> **Problem**: Set down the lines below exactly as they stand, please. Go from the first through the one containing "The predicted pose".

> **Collected data entries**:
□ □ □ □ □

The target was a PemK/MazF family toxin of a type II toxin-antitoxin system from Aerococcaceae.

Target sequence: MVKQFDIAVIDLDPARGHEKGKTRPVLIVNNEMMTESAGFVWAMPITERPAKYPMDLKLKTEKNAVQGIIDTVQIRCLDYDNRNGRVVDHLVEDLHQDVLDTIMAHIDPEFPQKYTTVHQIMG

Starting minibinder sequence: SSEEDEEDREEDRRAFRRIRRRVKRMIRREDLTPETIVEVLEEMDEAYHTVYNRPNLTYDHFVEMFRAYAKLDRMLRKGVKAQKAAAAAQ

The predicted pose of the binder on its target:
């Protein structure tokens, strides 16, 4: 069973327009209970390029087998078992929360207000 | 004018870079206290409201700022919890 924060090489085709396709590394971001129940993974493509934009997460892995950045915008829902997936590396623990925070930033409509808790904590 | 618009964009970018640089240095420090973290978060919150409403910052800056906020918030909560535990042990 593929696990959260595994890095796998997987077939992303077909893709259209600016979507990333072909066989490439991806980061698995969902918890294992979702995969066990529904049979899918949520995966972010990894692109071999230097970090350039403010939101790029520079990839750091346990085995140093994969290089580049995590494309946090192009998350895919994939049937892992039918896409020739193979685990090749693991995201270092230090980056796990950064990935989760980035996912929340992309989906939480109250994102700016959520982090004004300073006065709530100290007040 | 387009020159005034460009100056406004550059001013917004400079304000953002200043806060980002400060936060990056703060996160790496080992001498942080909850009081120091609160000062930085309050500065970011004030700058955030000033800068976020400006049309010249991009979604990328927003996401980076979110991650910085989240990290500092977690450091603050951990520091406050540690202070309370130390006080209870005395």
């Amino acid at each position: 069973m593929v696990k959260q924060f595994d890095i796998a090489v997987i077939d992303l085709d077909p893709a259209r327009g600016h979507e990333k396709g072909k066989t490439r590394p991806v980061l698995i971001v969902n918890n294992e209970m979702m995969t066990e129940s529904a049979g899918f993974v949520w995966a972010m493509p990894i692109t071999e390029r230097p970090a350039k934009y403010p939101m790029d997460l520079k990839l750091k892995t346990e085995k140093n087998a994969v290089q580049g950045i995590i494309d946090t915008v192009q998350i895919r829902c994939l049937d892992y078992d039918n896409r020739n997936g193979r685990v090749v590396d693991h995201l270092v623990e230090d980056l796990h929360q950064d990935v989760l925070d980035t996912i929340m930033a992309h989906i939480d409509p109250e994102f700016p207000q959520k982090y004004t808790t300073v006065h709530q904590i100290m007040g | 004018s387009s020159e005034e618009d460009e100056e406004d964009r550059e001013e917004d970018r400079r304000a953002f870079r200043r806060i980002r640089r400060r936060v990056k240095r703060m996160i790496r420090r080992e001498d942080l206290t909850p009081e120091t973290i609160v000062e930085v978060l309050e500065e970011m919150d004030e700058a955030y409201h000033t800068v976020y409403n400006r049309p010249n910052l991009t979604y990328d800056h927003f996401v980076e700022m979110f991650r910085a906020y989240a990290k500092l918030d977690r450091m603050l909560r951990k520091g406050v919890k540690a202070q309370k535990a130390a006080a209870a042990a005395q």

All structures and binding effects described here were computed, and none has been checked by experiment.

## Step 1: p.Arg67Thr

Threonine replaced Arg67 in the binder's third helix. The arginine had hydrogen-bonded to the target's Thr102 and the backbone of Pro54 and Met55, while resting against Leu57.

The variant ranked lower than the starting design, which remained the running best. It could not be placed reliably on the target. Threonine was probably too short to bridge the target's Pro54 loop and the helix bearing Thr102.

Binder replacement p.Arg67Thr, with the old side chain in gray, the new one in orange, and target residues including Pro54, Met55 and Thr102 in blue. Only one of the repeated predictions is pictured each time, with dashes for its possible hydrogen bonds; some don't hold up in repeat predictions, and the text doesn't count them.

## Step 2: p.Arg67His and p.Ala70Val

□ □ □ □ □

> **Your solution**:
The target was a PemK/MazF family toxin of a type II toxin-antitoxin system from Aerococcaceae.

Target sequence: MVKQFDIAVIDLDPARGHEKGKTRPVLIVNNEMMTESAGFVWAMPITERPAKYPMDLKLKTEKNAVQGIIDTVQIRCLDYDNRNGRVVDHLVEDLHQDVLDTIMAHIDPEFPQKYTTVHQIMG

Starting minibinder sequence: SSEEDEEDREEDRRAFRRIRRRVKRMIRREDLTPETIVEVLEEMDEAYHTVYNRPNLTYDHFVEMFRAYAKLDRMLRKGVKAQKAAAAAQ

The predicted pose of the binder on its target:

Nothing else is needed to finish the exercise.